What this task involves:
Set the data down again, exactly as it reads, but without the pictures.

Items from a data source
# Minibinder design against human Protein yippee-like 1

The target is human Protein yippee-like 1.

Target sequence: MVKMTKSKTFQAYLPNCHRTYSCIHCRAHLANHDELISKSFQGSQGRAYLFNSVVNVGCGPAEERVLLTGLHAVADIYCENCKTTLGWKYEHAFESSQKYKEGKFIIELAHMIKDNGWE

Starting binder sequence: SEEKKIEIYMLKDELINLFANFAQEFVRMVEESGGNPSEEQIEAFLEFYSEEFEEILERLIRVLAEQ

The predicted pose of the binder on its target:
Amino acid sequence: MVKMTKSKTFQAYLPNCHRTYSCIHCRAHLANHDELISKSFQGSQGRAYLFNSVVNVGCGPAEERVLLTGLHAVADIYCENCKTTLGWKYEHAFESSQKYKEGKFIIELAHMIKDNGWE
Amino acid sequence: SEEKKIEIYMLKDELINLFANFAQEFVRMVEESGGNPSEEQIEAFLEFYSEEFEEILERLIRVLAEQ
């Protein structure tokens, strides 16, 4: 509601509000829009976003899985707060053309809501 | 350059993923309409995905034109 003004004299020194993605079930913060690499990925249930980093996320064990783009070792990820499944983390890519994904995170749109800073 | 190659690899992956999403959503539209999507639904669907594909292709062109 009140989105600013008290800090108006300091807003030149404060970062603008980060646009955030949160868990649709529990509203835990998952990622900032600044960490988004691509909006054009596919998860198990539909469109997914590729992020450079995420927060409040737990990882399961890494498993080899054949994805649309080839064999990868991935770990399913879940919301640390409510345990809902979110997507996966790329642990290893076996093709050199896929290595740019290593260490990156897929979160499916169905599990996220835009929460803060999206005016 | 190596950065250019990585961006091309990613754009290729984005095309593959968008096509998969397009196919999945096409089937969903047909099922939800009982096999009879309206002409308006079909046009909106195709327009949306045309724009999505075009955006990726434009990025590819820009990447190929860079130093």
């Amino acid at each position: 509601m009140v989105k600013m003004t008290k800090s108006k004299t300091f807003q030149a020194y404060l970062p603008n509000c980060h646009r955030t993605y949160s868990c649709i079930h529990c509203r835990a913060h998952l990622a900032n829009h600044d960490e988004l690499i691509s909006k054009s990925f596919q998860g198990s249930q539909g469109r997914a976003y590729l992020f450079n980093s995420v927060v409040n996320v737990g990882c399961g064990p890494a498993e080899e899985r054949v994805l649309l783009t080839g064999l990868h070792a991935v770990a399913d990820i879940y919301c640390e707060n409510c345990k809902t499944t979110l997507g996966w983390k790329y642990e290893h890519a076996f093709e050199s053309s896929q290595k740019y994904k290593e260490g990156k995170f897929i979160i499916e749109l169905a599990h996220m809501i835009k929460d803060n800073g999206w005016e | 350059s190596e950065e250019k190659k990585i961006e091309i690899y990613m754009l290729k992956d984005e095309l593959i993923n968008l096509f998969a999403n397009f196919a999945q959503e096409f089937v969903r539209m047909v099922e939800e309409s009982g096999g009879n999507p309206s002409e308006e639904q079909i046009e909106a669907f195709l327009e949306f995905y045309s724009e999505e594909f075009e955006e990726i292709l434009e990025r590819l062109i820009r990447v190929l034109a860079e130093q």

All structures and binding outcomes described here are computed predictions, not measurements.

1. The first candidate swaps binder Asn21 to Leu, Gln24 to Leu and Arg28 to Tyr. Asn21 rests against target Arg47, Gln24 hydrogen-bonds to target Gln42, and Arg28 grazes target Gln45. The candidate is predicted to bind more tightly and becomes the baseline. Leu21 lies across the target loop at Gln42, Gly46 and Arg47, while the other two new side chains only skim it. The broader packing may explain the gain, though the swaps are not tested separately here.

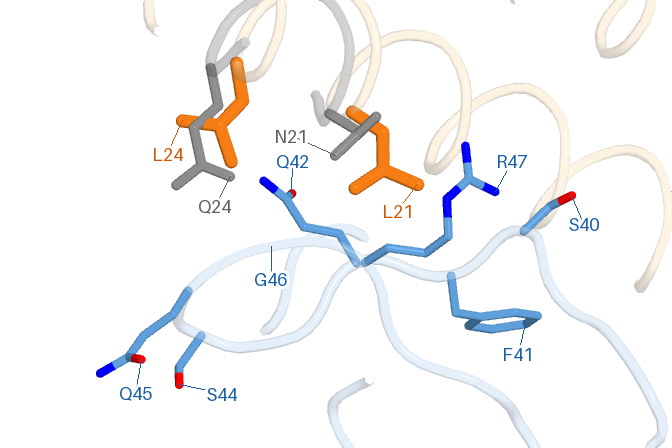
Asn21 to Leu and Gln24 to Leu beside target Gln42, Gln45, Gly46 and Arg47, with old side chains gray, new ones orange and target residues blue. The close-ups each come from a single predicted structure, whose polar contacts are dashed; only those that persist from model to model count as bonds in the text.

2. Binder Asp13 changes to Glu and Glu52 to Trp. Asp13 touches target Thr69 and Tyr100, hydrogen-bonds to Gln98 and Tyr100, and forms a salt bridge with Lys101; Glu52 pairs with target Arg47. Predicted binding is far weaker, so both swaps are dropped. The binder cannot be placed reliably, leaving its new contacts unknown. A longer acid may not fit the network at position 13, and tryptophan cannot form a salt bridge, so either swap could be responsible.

Solution for this problem:
# Minibinder design against human Protein yippee-like 1

The target is human Protein yippee-like 1.

Target sequence: MVKMTKSKTFQAYLPNCHRTYSCIHCRAHLANHDELISKSFQGSQGRAYLFNSVVNVGCGPAEERVLLTGLHAVADIYCENCKTTLGWKYEHAFESSQKYKEGKFIIELAHMIKDNGWE

Starting binder sequence: SEEKKIEIYMLKDELINLFANFAQEFVRMVEESGGNPSEEQIEAFLEFYSEEFEEILERLIRVLAEQ

The predicted pose of the binder on its target:
Amino acid sequence: MVKMTKSKTFQAYLPNCHRTYSCIHCRAHLANHDELISKSFQGSQGRAYLFNSVVNVGCGPAEERVLLTGLHAVADIYCENCKTTLGWKYEHAFESSQKYKEGKFIIELAHMIKDNGWE
Amino acid sequence: SEEKKIEIYMLKDELINLFANFAQEFVRMVEESGGNPSEEQIEAFLEFYSEEFEEILERLIRVLAEQ
């Protein structure tokens, strides 16, 4: 509601509000829009976003899985707060053309809501 | 350059993923309409995905034109 003004004299020194993605079930913060690499990925249930980093996320064990783009070792990820499944983390890519994904995170749109800073 | 190659690899992956999403959503539209999507639904669907594909292709062109 009140989105600013008290800090108006300091807003030149404060970062603008980060646009955030949160868990649709529990509203835990998952990622900032600044960490988004691509909006054009596919998860198990539909469109997914590729992020450079995420927060409040737990990882399961890494498993080899054949994805649309080839064999990868991935770990399913879940919301640390409510345990809902979110997507996966790329642990290893076996093709050199896929290595740019290593260490990156897929979160499916169905599990996220835009929460803060999206005016 | 190596950065250019990585961006091309990613754009290729984005095309593959968008096509998969397009196919999945096409089937969903047909099922939800009982096999009879309206002409308006079909046009909106195709327009949306045309724009999505075009955006990726434009990025590819820009990447190929860079130093």
């Amino acid at each position: 509601m009140v989105k600013m003004t008290k800090s108006k004299t300091f807003q030149a020194y404060l970062p603008n509000c980060h646009r955030t993605y949160s868990c649709i079930h529990c509203r835990a913060h998952l990622a900032n829009h600044d960490e988004l690499i691509s909006k054009s990925f596919q998860g198990s249930q539909g469109r997914a976003y590729l992020f450079n980093s995420v927060v409040n996320v737990g990882c399961g064990p890494a498993e080899e899985r054949v994805l649309l783009t080839g064999l990868h070792a991935v770990a399913d990820i879940y919301c640390e707060n409510c345990k809902t499944t979110l997507g996966w983390k790329y642990e290893h890519a076996f093709e050199s053309s896929q290595k740019y994904k290593e260490g990156k995170f897929i979160i499916e749109l169905a599990h996220m809501i835009k929460d803060n800073g999206w005016e | 350059s190596e950065e250019k190659k990585i961006e091309i690899y990613m754009l290729k992956d984005e095309l593959i993923n968008l096509f998969a999403n397009f196919a999945q959503e096409f089937v969903r539209m047909v099922e939800e309409s009982g096999g009879n999507p309206s002409e308006e639904q079909i046009e909106a669907f195709l327009e949306f995905y045309s724009e999505e594909f075009e955006e990726i292709l434009e990025r590819l062109i820009r990447v190929l034109a860079e130093q």

All structures and binding outcomes described here are computed predictions, not measurements.

1. The first candidate swaps binder Asn21 to Leu, Gln24 to Leu and Arg28 to Tyr. Asn21 rests against target Arg47, Gln24 hydrogen-bonds to target Gln42, and Arg28 grazes target Gln45. The candidate is predicted to bind more tightly and becomes the baseline. Leu21 lies across the target loop at Gln42, Gly46 and Arg47, while the other two new side chains only skim it. The broader packing may explain the gain, though the swaps are not tested separately here.

Asn21 to Leu and Gln24 to Leu beside target Gln42, Gln45, Gly46 and Arg47, with old side chains gray, new ones orange and target residues blue. The close-ups each come from a single predicted structure, whose polar contacts are dashed; only those that persist from model to model count as bonds in the text.

2. Binder Asp13 changes to Glu and Glu52 to Trp. Asp13 touches target Thr69 and Tyr100, hydrogen-bonds to Gln98 and Tyr100, and forms a salt bridge with Lys101; Glu52 pairs with target Arg47. Predicted binding is far weaker, so both swaps are dropped. The binder cannot be placed reliably, leaving its new contacts unknown. A longer acid may not fit the network at position 13, and tryptophan cannot form a salt bridge, so either swap could be responsible.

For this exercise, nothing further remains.